The stock of the budget carrier was trading at its lowest level since March 9, 2017. It has fallen 31% in past one month, as compared to 4% rise in the S&P BSE Sensex.
Thus far in the current calendar year, the share price of SpiceJet tanked 48% from Rs 146 levels, against 13% rise in the benchmark index. The stock hit an all-time high of Rs 156 on December 20, 2017 in intra-day trade.
SpiceJet had posted a net loss of Rs 381 million in June quarter (Q1FY19), on higher fuel cost, weak rupee and a one-time provisioning of Rs 634 million. The net income from operations grew 18.5% at Rs 21,997 million for the reported quarter as against Rs 18,561 million in the same quarter last year.
“Sharp uptick in ATF prices (accounted for 40% of revenue in past) and INR depreciation (the bulk of the cost is USD denominated) will impact profitability given high price sensitivity of the Indian consumer leaving limited ability to pass on costs. Existing airports at Indian metros like Mumbai, Chennai, and Kolkata running at peak capacity could prove to be bottlenecks for growth,” analysts at Edelweiss Securities said in result update.
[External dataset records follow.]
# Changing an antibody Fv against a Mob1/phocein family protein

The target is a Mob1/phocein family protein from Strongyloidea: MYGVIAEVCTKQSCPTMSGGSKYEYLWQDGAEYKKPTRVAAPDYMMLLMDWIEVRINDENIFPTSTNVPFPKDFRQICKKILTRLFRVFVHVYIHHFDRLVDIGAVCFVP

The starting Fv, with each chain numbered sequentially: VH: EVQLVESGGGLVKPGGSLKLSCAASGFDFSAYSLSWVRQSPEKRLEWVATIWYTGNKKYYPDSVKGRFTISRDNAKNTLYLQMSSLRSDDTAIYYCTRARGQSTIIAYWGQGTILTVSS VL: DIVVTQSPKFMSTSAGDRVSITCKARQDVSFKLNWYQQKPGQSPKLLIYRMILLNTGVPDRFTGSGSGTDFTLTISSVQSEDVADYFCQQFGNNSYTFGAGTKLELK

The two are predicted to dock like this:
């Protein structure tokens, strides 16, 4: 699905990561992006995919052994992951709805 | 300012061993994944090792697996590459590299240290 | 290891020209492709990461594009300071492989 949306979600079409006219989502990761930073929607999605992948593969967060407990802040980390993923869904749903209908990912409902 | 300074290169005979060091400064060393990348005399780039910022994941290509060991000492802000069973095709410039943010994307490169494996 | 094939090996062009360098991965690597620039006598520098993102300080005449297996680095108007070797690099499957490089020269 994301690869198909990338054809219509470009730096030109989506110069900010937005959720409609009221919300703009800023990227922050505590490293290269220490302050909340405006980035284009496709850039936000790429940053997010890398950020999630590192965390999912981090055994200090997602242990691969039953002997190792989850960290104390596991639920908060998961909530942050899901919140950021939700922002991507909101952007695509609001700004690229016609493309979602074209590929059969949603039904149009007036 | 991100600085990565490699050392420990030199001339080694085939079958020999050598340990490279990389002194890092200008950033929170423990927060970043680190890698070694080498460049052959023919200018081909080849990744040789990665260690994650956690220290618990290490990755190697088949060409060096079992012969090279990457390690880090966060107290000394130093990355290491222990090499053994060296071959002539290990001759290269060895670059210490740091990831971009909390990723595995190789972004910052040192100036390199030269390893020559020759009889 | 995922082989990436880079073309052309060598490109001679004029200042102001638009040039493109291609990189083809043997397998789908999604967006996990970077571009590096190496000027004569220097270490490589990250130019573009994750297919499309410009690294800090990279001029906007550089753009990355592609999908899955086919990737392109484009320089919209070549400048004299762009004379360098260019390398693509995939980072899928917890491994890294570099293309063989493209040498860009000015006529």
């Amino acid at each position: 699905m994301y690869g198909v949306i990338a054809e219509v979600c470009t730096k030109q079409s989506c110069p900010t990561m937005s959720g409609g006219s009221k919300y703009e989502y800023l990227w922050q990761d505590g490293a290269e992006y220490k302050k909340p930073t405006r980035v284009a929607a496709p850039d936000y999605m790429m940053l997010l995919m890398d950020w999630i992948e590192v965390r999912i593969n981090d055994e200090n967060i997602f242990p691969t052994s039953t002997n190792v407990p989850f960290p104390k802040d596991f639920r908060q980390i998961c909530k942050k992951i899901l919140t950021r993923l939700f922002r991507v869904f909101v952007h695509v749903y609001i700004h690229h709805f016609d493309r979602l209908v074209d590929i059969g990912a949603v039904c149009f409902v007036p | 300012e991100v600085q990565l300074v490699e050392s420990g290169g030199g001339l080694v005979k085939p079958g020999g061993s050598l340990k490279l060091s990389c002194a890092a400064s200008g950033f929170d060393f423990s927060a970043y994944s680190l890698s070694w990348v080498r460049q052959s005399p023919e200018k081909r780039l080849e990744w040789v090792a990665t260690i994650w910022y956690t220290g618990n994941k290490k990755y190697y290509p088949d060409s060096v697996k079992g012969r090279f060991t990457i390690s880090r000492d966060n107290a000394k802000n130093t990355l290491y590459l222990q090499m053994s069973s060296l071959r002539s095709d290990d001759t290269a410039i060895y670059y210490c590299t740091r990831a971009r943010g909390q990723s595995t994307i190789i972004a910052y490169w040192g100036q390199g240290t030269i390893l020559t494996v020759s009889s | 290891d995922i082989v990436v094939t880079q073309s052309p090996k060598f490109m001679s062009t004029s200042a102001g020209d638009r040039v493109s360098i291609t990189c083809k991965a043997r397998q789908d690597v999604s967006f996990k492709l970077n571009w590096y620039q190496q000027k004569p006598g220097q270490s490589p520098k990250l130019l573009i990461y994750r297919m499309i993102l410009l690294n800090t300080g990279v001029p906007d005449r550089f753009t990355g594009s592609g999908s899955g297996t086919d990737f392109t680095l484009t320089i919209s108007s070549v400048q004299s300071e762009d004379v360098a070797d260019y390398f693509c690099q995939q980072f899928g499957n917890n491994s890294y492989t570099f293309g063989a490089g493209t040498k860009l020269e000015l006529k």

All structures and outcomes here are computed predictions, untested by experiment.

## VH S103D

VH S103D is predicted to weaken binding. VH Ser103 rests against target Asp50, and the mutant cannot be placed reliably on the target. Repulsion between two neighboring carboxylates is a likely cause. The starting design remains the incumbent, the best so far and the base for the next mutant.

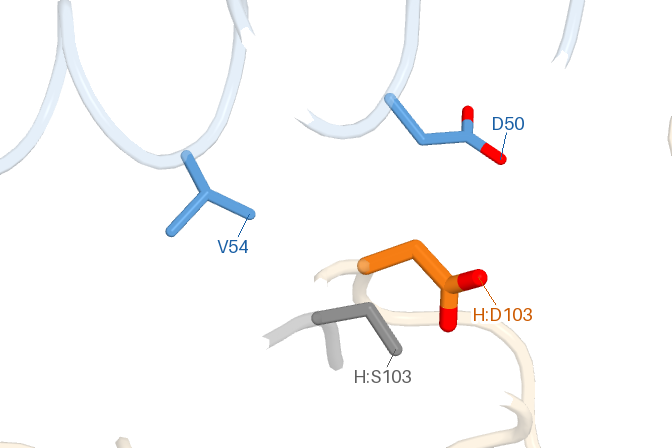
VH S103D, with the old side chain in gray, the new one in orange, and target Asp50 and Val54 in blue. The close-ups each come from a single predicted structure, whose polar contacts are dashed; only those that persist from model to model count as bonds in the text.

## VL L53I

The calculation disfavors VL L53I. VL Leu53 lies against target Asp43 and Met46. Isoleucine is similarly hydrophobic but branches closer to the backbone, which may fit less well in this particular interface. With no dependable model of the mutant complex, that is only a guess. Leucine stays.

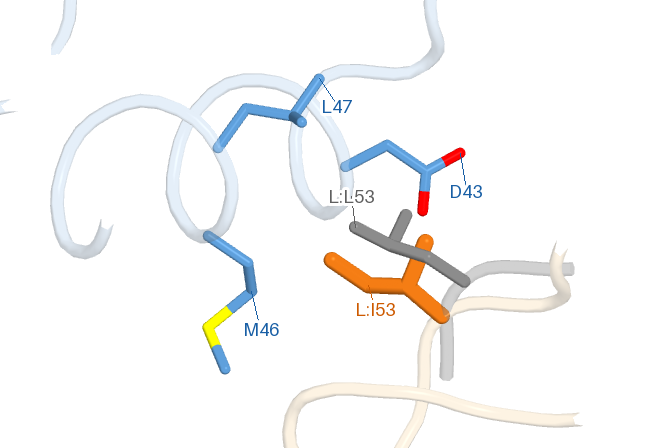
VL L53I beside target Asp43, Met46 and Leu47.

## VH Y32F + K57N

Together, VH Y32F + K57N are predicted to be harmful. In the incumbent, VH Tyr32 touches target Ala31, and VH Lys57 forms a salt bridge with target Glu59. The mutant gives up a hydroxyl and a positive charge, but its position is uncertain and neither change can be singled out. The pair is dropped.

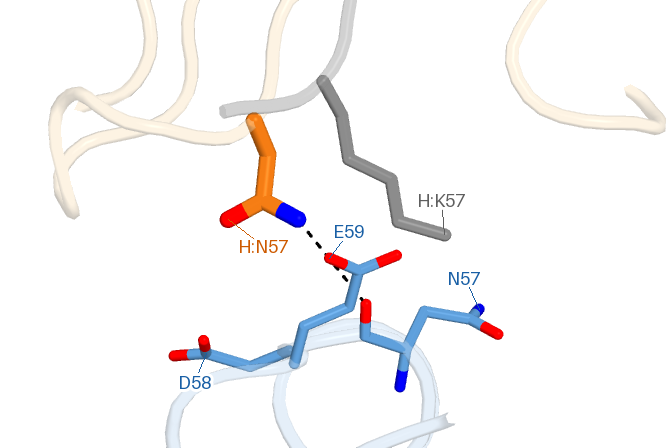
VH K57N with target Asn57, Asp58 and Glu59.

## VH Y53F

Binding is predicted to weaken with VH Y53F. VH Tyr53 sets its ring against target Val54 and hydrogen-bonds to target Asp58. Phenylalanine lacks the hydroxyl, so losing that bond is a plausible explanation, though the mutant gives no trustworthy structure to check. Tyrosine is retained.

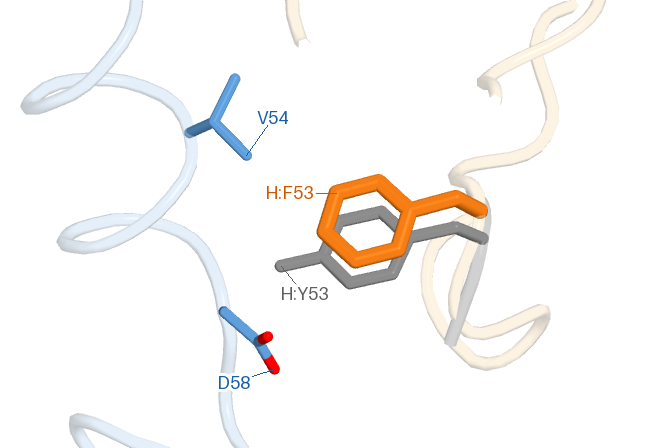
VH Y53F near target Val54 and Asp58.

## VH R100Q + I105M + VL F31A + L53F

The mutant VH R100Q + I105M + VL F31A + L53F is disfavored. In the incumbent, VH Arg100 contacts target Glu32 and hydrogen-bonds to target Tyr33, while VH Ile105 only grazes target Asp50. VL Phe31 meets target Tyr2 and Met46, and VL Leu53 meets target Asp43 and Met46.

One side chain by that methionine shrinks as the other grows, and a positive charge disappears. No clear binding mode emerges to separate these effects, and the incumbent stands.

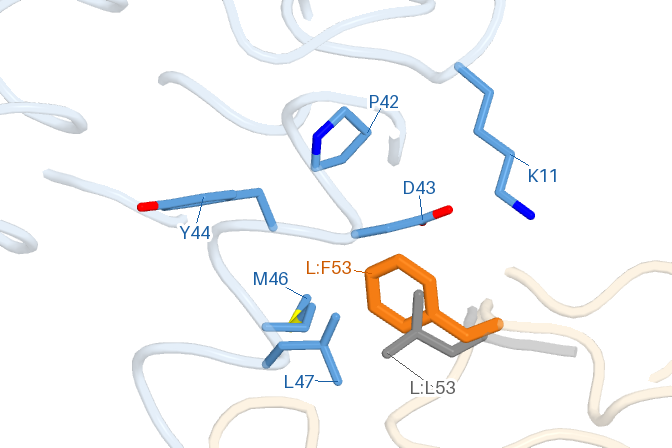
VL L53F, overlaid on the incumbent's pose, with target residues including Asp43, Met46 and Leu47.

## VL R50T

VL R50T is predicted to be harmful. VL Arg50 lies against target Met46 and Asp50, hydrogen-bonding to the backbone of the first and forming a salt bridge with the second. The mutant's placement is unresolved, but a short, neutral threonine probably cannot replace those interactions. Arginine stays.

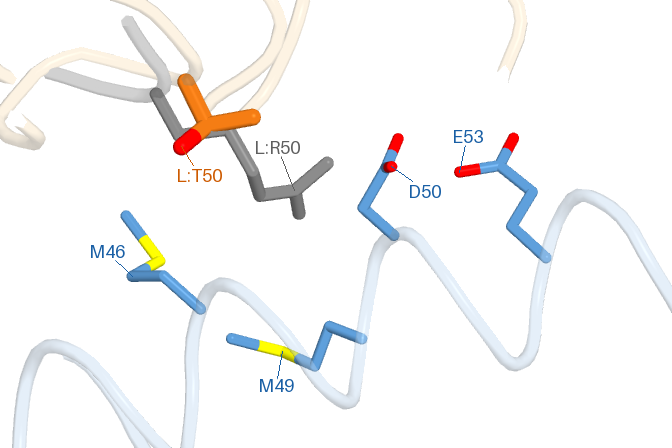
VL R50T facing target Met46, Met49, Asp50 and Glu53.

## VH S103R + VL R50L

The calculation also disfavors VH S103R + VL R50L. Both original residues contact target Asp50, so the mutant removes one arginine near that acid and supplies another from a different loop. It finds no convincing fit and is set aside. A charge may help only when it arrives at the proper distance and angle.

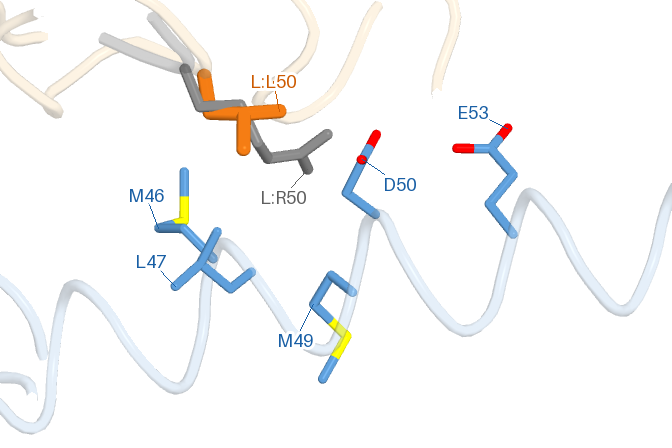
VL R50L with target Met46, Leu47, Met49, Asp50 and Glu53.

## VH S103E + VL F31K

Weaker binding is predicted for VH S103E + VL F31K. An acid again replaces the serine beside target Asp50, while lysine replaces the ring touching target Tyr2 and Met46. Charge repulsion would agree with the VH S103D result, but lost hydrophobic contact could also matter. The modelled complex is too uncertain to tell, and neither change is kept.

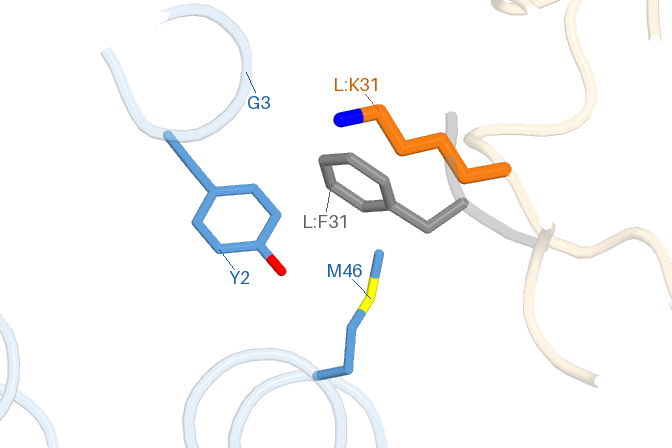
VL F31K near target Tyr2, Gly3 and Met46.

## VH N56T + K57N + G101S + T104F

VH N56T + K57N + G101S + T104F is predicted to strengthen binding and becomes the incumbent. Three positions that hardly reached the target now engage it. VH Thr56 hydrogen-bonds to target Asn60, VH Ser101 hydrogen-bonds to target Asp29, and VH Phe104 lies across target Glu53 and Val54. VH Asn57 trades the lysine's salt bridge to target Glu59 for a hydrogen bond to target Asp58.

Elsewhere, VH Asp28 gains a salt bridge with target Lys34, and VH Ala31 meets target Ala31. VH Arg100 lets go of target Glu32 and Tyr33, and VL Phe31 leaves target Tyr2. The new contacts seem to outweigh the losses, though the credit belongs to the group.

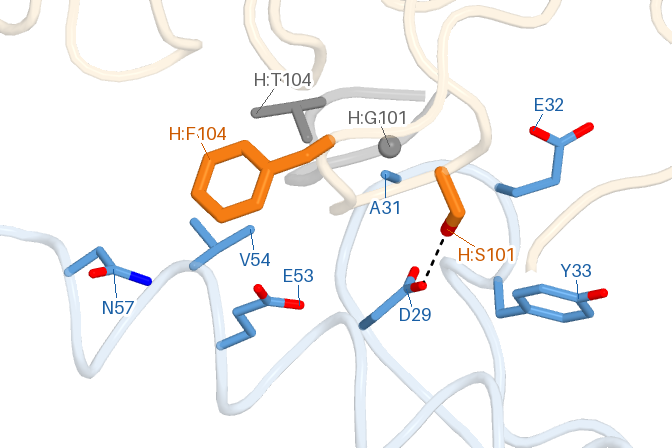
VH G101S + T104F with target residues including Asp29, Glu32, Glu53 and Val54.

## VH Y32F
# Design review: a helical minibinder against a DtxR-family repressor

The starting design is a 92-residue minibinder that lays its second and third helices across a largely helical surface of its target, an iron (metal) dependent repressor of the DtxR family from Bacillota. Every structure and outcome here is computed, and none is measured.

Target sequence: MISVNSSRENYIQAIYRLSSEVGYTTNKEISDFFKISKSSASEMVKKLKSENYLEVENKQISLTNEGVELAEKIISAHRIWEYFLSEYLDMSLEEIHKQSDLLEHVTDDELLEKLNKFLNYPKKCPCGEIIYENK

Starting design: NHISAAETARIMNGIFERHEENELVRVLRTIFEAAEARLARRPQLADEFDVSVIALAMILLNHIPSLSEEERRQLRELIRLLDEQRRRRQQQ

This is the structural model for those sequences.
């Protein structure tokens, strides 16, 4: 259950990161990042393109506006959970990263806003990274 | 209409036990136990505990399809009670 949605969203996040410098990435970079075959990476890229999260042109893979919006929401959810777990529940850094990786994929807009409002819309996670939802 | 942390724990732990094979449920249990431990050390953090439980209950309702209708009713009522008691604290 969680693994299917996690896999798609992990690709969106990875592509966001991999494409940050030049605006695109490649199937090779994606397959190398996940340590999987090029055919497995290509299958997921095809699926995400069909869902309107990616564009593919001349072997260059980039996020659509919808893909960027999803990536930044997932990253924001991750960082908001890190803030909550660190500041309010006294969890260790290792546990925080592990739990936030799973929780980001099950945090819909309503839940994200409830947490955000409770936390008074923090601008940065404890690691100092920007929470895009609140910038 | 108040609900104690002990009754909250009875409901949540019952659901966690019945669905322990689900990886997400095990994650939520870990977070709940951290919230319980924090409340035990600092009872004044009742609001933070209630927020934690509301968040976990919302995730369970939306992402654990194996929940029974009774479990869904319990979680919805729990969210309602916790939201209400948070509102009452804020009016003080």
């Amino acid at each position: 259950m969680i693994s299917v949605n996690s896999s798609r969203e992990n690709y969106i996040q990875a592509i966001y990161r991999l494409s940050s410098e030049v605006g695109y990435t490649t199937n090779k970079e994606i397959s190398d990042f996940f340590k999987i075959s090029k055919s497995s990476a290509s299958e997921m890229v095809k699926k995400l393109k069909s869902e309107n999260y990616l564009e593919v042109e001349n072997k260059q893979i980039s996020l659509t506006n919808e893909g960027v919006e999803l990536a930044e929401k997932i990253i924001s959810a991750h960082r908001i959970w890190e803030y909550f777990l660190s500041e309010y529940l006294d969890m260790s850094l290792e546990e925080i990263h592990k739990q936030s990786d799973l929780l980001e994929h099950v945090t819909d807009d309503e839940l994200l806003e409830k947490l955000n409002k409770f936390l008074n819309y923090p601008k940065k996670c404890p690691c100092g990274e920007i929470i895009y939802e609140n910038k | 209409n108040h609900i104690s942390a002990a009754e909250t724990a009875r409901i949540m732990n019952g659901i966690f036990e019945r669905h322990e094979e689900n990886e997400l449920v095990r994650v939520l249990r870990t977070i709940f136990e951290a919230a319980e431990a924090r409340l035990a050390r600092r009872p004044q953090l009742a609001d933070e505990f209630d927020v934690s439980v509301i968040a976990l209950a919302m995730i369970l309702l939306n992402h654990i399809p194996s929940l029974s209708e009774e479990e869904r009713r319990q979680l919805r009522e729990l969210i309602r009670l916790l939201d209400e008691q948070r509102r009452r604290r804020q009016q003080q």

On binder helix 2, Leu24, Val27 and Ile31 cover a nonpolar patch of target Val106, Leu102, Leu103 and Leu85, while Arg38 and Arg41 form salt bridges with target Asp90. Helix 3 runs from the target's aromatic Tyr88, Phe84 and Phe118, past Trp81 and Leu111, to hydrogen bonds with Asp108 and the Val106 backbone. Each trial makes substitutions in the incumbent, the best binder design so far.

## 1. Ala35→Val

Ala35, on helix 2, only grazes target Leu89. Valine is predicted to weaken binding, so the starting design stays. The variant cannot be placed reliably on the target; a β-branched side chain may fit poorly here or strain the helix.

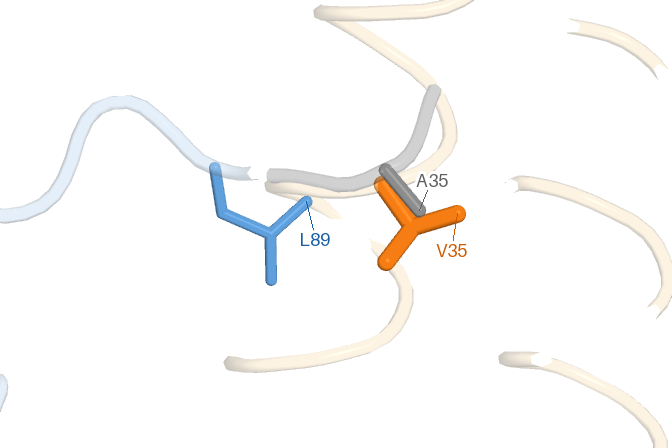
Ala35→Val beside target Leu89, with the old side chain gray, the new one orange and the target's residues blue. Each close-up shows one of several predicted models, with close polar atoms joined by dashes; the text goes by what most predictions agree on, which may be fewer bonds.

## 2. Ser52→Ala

“We estimate robust volume CAGR of 16% over FY17-20 driving 21% EPS CAGR over the period. While rising oil price is a concern, yield increase (FY19E: up 3%) and ramp up of 15% fuel-efficient Max moderate the impact,” it added.
“SpiceJet has gone slow on capacity addition in the recent past (not added any capacity in Q1 unlike its LCC peers) – growth has tapered below industry growth, resulting in a slight drop in market share,” analysts at SBICAP Securities said.
The company, though, now has a strong pipeline to induct 15 aircraft till Dec’18 (includes 11 737MAX and 4 Bombardier Q400s) ahead of the busy/peak season (Oct-Dec) in the domestic market. On the base of the current fleet size of 58 aircraft, this is expected to rebound volume growth to 20% in H2FY19, the brokerage firm said in quarterly update.